Three members of the University of Colorado Boulder faculty have been named 2017 Professors of Distinction by the College of Arts and Sciences in recognition of their exceptional service, teaching and research. The new professors of distinction are Mark Amerika of art and art history, Martha Palmer of linguistics and Mark C. Serreze of geography. This revered title is reserved for scholars and artists of national and international acclaim whose college peers also recognize as exceptionally talented teachers and colleagues. Honorees of this award hold this title for the remainder of their careers in the College of Arts and Sciences at CU Boulder. The trio will be honored on Thursday, Sept. 21, at 3:30 p.m., in the Old Main Chapel on campus. At the free and public event, each will give a 20-minute public presentation based on his or her research or scholarly work.

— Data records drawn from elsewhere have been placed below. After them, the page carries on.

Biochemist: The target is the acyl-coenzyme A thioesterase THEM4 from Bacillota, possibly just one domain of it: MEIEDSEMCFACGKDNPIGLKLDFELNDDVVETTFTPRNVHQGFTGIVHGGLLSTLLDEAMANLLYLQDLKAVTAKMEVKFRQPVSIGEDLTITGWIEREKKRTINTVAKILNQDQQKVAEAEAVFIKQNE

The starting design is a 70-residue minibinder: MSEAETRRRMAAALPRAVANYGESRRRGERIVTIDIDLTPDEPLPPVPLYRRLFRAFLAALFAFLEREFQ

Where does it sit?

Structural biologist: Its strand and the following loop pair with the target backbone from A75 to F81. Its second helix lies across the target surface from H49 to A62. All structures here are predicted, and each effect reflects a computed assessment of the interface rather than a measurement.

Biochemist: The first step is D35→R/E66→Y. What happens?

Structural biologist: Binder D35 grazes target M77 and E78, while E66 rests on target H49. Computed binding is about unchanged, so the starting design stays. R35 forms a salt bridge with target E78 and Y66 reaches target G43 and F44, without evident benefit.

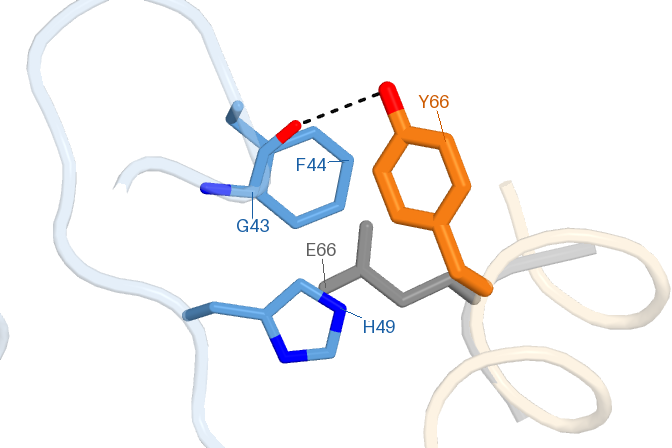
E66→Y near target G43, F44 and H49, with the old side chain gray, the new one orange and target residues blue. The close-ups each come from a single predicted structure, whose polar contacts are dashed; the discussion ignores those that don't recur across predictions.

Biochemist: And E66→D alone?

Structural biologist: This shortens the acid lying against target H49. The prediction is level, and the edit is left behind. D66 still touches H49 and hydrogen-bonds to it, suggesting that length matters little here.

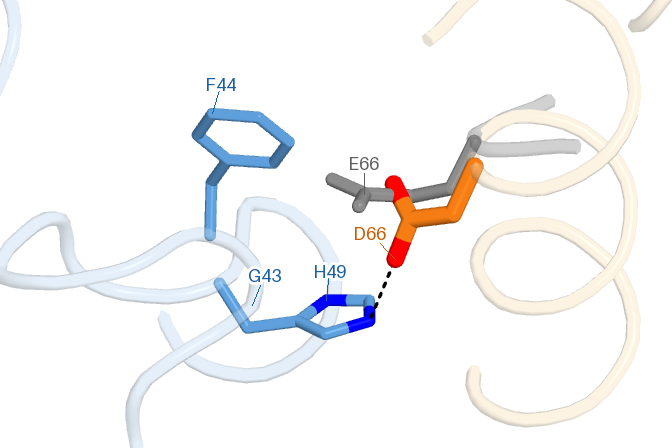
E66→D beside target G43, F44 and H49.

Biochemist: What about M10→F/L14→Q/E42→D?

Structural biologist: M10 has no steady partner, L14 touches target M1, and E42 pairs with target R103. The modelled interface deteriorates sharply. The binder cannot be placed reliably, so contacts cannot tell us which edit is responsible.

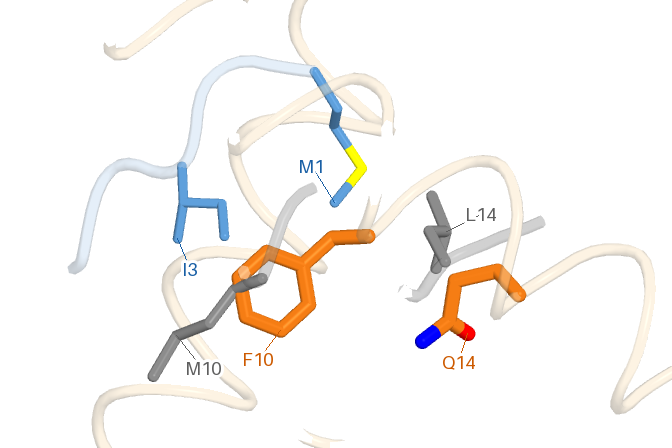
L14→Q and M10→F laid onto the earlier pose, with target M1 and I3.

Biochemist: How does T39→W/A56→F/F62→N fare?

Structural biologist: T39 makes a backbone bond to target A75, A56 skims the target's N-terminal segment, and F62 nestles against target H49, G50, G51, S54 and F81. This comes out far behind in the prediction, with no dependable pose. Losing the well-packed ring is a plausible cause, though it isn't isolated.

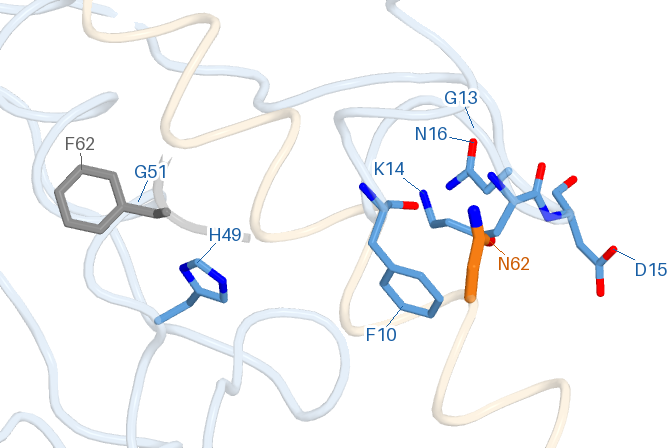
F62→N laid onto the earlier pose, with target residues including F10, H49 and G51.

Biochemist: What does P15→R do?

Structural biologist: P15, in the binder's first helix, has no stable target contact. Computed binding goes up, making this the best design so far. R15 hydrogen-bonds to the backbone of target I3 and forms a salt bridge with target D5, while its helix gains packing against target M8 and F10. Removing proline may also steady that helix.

Additionally, Carole Newlands of classics, who was named professor of distinction in 2015 but was unable to deliver her lecture that year, will give join the 2017 honorees and deliver her lecture on Sept. 21.

A reception in the CU Heritage Center Museum on the third floor of Old Main will follow the presentations. Amerika’s artwork has exhibited internationally at venues such as the Whitney Museum, the Denver Art Museum, the Institute of Contemporary Arts in London and the Walker Art Center. He will speak on “The Artist as Fictional Persona.” Palmer is a professor of linguistics and the Helen & Hubert Croft Professor of Engineering in the Computer Science Department. She is also an Institute of Cognitive Science faculty fellow, a co-director of CLEAR and an Association of Computational Linguistics fellow. Her lecture is titled “Capturing Meaning.” Serreze is a professor of geography, a fellow of the CU Cooperative Institute for Research in Environmental Sciences, and director of the CIRES National Snow and Ice Data Center. He specializes in Arctic climate research, including atmosphere-sea ice interactions, synoptic climatology, boundary layer problems, numerical weather prediction and climate change. He will speak about “Shifting Priorities: A Personal Journey.” Newlands has been a professor of classics at CU Boulder since 2009. Prior to that, she was an assistant professor at Cornell University, an associate professor at UCLA and a full professor at University of Wisconsin-Madison, serving four years as the department chair. Her lecture is titled “Confronting the Classics: Ovid in the Caribbean.”

For a full listing of previously named professors of distinction, click here

picture of Carole NewlandsCarole Newlands - Classics

Carole Newlands has been a professor of classics at CU Boulder since 2009. Prior to that, she was an assistant professor at Cornell University, an associate professor at UCLA and a full professor at University of Wisconsin-Madison, serving four years as the department chair. She has held research fellowships at Clare Hall Cambridge and at the Institute for Advanced Studies, Princeton, as well as fellowships from the American Council of Learned Societies, National Endowment for the Humanities and the Loeb Classical Library Foundation. She also served on the editorial board of the journals Viator, Classical Antiquity and American Journal of Philology and was a director of the Classics Association of America. In spring 2010, she was visiting NEH professor at the University of Richmond. In the summer of 2010, she held the position of William Evans Fellow at the University of Otago, New Zealand. In 2016, she will be a research fellow at the Center for Humanities at the National University of Australia, Canberra. In addition, she is the author of more than 40 articles on classical and medieval topics, and she has published several books, including Playing with Time: Ovid and the Fasti (Cornell University Press 1995); Statius Siluae and the Poetics of Empire (Cambridge 2002); Siluae Book 2 (Cambridge Greek and Latin series 2011); Statius: a Poet between Rome and Naples (London 2012); Ovid: an introduction (London 2015). She is also co-editor of the Wiley-Blackwell Companion to Ovid (Oxford 2014); The Brill Companion to Statius (Leiden 2015); and Ancient Campania (Illinois 2015). Her new work involves travel in the imperial Roman world and the role that the classics played in Scottish culture.